→ Problem requirements
Copy out all lines in the data below containing the string "family".

→ Records contained in a dataset
════════════════

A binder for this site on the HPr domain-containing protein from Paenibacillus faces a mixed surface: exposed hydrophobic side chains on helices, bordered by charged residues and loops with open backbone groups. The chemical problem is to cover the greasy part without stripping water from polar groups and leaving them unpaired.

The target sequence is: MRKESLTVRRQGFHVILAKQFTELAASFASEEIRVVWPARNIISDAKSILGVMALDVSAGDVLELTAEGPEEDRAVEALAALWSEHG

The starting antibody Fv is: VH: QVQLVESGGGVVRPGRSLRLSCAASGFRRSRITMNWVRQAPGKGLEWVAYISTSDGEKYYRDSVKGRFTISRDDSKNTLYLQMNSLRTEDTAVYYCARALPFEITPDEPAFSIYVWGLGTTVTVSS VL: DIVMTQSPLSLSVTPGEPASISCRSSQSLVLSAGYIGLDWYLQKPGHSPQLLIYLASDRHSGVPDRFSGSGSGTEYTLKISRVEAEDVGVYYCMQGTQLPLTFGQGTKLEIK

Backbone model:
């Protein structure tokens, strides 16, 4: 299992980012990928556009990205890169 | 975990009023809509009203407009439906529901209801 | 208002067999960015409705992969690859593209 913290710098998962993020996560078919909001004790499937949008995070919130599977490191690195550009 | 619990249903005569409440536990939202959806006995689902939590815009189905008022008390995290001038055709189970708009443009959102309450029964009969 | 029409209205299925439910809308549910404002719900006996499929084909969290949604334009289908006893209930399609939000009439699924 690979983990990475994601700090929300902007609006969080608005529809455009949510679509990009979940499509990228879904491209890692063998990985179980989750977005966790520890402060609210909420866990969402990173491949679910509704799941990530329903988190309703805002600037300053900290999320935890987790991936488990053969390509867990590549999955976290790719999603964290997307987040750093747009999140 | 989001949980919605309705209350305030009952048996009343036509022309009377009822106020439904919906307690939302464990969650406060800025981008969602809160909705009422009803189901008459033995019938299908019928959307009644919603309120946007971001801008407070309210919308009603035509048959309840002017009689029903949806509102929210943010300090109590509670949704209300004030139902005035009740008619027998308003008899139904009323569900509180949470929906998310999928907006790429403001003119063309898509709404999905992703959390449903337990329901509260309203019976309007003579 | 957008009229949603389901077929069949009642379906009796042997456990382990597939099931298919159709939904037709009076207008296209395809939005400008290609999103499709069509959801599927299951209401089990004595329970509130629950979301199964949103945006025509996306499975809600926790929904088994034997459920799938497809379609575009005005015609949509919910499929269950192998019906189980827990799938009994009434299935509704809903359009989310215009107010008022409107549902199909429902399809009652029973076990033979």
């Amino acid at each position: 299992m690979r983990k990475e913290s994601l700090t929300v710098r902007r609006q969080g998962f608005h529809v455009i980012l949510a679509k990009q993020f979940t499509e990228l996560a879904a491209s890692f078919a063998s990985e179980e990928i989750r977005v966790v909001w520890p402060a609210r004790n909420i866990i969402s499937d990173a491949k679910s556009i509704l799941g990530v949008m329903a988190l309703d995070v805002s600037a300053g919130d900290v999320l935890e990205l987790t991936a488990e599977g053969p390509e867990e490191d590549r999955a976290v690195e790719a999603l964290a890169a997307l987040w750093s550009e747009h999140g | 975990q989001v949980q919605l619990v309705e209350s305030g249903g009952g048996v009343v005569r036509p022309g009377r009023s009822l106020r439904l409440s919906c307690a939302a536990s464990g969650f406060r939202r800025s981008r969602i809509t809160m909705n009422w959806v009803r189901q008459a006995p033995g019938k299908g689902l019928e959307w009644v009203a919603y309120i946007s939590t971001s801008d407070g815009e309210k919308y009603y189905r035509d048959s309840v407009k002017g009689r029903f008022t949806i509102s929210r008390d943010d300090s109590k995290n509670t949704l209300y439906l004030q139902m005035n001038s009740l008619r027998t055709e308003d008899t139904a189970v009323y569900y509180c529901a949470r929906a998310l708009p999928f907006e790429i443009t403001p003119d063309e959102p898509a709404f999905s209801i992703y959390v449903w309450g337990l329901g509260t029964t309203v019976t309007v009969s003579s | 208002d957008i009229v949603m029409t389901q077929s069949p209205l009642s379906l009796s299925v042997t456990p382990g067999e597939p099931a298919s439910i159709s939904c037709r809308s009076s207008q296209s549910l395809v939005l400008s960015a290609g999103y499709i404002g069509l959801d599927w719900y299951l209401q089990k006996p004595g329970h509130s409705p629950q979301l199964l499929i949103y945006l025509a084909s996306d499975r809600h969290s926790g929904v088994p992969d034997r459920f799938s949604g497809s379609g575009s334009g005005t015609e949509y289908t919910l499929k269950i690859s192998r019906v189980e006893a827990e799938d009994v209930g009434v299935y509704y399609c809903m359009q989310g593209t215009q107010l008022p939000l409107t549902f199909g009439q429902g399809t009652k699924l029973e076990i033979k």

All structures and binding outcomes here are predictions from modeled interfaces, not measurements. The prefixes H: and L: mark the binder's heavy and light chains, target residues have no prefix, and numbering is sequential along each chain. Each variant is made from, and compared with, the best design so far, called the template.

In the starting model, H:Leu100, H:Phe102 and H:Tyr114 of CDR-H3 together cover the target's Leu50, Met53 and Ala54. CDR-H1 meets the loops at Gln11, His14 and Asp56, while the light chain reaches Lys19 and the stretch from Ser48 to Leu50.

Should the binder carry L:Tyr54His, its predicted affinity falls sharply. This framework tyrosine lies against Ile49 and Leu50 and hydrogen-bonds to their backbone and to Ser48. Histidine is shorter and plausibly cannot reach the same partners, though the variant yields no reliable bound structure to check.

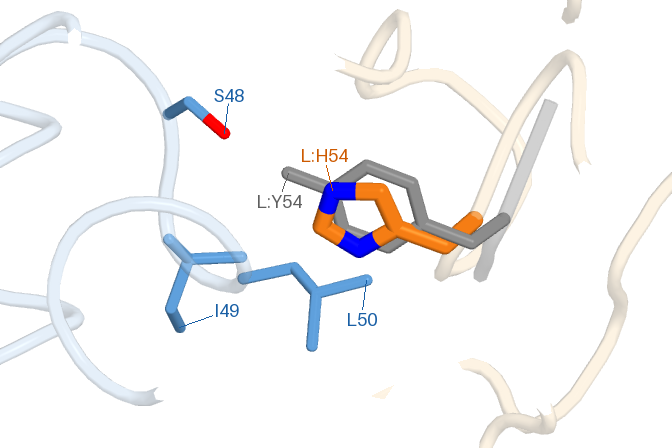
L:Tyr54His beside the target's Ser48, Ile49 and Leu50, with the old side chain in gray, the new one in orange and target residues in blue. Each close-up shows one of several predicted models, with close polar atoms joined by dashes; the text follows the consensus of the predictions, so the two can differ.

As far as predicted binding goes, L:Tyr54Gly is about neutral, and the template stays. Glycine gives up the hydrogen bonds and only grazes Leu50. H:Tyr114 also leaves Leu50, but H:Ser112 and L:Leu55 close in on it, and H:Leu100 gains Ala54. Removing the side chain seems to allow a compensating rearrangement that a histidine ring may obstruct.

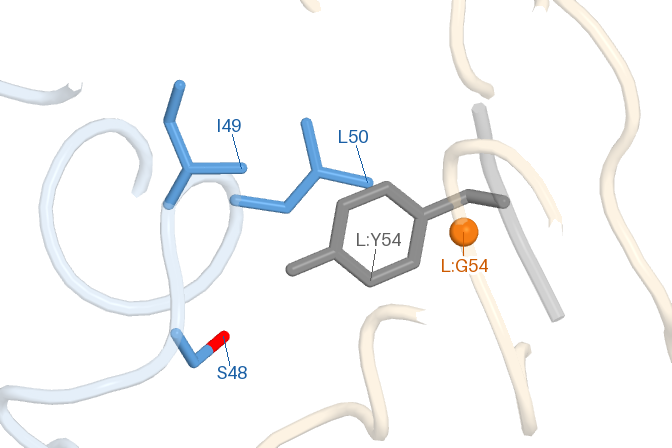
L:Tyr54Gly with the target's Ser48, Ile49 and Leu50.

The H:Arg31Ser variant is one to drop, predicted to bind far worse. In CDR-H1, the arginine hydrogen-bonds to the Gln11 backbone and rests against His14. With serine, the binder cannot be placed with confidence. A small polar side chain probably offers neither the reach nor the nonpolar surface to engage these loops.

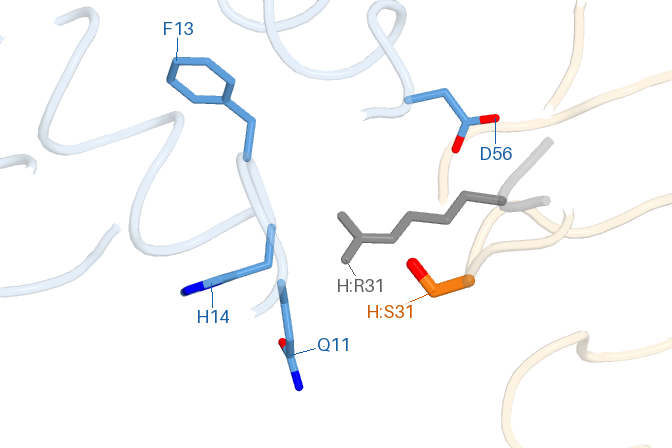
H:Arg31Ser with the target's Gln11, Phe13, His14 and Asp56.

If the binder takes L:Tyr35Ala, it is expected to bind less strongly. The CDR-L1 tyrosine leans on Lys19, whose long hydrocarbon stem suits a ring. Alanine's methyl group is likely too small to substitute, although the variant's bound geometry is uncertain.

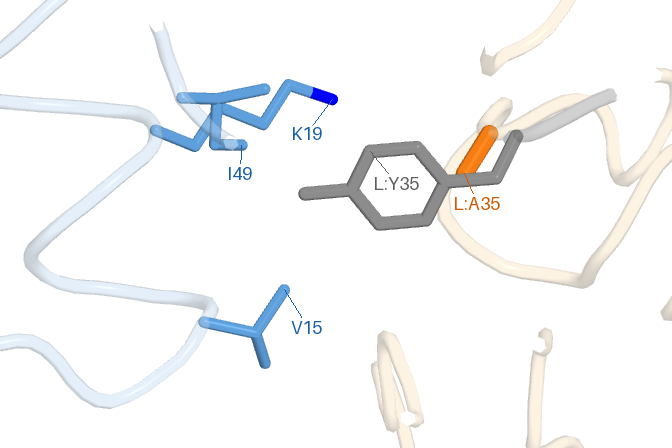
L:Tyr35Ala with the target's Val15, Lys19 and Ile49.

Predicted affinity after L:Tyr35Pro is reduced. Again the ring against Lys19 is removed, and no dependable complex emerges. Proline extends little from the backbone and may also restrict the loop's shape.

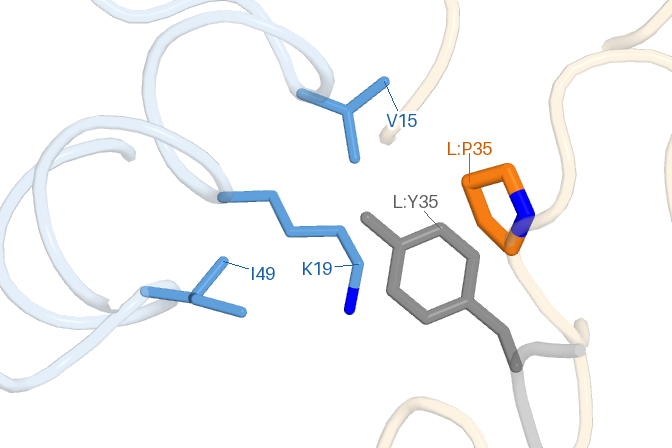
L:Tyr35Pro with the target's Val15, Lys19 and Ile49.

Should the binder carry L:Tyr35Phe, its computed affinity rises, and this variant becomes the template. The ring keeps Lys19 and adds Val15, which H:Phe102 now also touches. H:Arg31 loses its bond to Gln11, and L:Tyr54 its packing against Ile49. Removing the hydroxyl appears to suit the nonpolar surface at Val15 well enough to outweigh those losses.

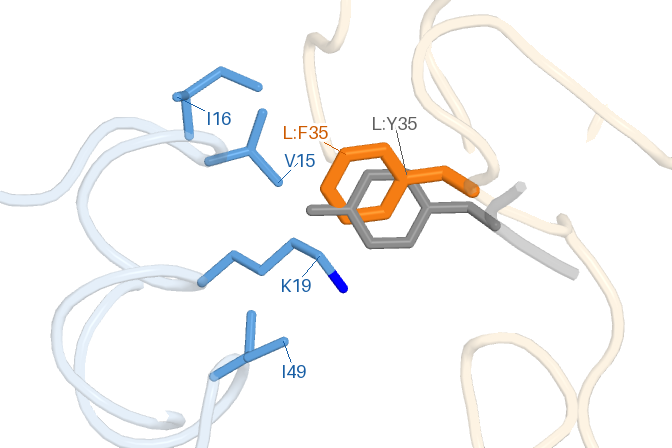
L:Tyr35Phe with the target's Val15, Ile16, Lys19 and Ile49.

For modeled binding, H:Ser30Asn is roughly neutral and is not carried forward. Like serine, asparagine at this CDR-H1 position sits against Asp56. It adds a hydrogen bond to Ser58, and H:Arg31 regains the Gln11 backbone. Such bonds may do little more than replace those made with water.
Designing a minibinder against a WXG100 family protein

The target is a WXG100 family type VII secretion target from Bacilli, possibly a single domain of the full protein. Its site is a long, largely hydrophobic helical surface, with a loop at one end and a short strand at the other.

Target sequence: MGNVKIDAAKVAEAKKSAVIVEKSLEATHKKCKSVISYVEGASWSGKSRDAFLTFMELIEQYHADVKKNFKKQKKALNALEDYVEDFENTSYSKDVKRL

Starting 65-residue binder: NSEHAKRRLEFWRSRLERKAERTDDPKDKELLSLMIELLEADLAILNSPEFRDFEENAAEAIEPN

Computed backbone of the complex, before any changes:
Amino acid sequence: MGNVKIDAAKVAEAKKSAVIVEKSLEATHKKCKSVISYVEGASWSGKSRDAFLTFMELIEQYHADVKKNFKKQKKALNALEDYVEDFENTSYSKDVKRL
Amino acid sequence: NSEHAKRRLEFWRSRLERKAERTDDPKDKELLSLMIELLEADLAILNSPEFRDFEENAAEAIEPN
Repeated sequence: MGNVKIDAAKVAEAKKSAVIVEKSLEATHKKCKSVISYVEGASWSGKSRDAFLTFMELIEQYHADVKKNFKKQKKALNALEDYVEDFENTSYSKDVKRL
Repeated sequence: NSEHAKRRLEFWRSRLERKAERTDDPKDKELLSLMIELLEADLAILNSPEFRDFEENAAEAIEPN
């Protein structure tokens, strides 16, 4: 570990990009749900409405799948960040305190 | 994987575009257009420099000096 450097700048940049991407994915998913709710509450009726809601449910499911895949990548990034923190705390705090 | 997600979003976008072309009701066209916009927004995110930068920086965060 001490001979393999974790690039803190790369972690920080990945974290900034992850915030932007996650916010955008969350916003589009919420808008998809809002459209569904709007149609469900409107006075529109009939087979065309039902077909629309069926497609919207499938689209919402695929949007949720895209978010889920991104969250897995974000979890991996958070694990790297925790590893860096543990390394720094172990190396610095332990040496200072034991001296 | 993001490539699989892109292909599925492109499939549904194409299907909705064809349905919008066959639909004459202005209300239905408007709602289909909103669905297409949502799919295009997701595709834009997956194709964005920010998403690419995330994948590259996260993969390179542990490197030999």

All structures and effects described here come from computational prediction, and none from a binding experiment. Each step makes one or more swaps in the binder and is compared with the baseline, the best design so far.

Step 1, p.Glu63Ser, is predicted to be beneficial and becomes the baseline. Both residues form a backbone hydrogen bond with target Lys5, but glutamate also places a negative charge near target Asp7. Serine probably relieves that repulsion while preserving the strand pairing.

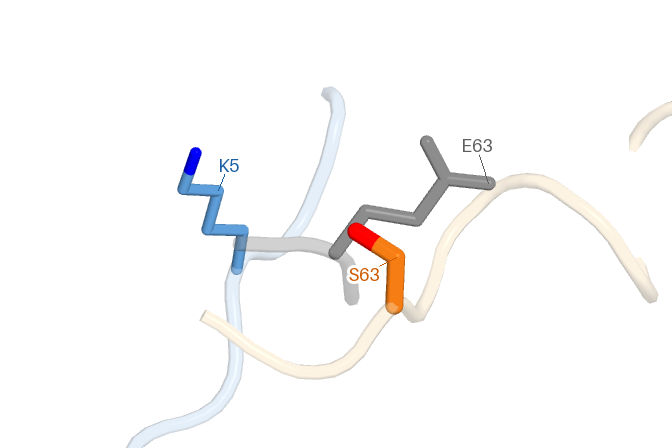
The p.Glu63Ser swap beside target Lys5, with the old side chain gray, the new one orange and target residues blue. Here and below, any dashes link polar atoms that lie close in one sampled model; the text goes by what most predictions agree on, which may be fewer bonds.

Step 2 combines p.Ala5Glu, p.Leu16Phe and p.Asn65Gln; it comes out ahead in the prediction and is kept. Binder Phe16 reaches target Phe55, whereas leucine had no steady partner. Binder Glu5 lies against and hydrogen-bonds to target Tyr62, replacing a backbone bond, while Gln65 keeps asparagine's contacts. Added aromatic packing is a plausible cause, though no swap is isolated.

════════════════

→ Exercise output
Designing a minibinder against a WXG100 family protein
The target is a WXG100 family type VII secretion target from Bacilli, possibly a single domain of the full protein. Its site is a long, largely hydrophobic helical surface, with a loop at one end and a short strand at the other.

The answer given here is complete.